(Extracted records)
=== Begin Enclosure ===

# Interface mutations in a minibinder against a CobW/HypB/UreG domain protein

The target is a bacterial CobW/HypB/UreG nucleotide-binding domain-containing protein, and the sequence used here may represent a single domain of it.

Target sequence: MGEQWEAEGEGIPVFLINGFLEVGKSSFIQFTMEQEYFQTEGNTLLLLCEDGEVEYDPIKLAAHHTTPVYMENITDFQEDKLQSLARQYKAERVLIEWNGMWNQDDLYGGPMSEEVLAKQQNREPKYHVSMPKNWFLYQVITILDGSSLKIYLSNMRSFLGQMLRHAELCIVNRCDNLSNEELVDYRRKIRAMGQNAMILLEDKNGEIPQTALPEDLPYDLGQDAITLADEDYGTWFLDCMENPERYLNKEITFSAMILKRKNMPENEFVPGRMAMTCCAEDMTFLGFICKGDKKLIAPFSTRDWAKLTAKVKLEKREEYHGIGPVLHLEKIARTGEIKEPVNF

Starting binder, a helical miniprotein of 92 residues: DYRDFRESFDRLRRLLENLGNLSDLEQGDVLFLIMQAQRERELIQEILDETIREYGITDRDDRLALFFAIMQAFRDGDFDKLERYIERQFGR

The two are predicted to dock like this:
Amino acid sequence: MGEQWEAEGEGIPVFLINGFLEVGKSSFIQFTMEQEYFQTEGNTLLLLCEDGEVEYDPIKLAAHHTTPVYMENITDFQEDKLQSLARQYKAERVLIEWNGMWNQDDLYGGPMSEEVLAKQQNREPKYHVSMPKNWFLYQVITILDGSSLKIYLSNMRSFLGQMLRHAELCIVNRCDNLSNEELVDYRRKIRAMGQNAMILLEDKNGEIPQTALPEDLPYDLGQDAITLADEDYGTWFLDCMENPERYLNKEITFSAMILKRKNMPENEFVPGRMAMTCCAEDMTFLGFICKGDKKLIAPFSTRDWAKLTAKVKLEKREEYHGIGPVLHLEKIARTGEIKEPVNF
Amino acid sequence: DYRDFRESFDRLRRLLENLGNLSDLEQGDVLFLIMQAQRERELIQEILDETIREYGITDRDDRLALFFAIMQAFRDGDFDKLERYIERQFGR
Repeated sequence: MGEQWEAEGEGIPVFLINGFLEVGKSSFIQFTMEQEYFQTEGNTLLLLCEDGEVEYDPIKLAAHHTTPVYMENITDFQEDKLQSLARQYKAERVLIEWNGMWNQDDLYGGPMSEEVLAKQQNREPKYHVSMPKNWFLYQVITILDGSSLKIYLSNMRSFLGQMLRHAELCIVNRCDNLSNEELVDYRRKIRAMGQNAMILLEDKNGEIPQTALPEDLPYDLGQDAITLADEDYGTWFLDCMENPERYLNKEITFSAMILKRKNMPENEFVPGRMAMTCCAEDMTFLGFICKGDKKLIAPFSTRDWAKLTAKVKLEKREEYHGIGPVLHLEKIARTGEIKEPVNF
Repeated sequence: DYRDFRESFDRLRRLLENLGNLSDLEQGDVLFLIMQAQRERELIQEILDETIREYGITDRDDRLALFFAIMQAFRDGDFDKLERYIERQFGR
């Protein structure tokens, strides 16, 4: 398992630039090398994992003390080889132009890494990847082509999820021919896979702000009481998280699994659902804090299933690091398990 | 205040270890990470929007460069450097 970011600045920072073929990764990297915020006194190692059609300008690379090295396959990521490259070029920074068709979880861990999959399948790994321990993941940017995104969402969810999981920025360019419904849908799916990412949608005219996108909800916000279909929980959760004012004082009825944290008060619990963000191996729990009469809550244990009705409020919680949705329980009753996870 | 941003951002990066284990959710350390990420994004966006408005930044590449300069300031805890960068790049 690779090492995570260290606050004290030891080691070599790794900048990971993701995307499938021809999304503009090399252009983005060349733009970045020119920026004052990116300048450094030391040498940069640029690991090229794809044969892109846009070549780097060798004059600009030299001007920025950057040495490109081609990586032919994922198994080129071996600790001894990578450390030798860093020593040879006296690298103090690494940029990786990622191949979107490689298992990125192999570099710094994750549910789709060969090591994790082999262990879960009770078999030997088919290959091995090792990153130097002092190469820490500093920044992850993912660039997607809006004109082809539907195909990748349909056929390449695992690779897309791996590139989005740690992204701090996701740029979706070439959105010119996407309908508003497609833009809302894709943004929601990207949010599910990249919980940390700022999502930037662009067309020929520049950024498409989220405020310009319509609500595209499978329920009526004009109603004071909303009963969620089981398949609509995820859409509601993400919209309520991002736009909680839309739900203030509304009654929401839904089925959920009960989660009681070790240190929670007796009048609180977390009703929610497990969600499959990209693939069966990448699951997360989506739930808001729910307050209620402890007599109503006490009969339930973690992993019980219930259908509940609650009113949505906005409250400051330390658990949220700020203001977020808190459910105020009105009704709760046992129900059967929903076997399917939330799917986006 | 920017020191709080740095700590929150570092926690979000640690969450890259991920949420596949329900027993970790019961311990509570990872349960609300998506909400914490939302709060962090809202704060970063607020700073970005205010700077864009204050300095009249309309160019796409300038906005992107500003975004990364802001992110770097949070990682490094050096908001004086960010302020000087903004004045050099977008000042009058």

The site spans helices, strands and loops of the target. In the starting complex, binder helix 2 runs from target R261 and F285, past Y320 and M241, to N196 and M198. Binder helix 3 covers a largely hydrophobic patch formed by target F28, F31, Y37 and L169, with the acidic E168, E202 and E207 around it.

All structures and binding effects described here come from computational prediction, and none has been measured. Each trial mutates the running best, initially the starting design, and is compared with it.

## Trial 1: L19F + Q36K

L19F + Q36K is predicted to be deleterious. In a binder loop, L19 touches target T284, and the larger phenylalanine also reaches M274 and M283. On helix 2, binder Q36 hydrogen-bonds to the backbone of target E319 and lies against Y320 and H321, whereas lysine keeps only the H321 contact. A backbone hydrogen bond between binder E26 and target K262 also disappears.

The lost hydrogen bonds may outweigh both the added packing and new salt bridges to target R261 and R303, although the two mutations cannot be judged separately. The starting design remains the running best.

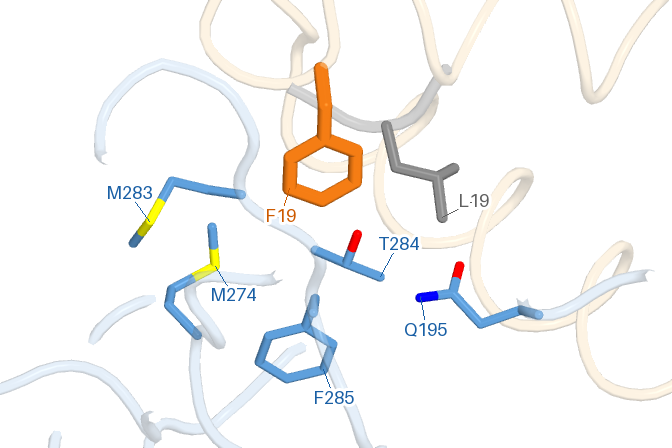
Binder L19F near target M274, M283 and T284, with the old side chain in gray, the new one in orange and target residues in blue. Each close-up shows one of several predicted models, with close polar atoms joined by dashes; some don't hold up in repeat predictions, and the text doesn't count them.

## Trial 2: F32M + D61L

=== End Enclosure ===

__Exercise goal__:
Report each line of the data that includes the string "HypB".

__Answer section__:
# Interface mutations in a minibinder against a CobW/HypB/UreG domain protein
The target is a bacterial CobW/HypB/UreG nucleotide-binding domain-containing protein, and the sequence used here may represent a single domain of it.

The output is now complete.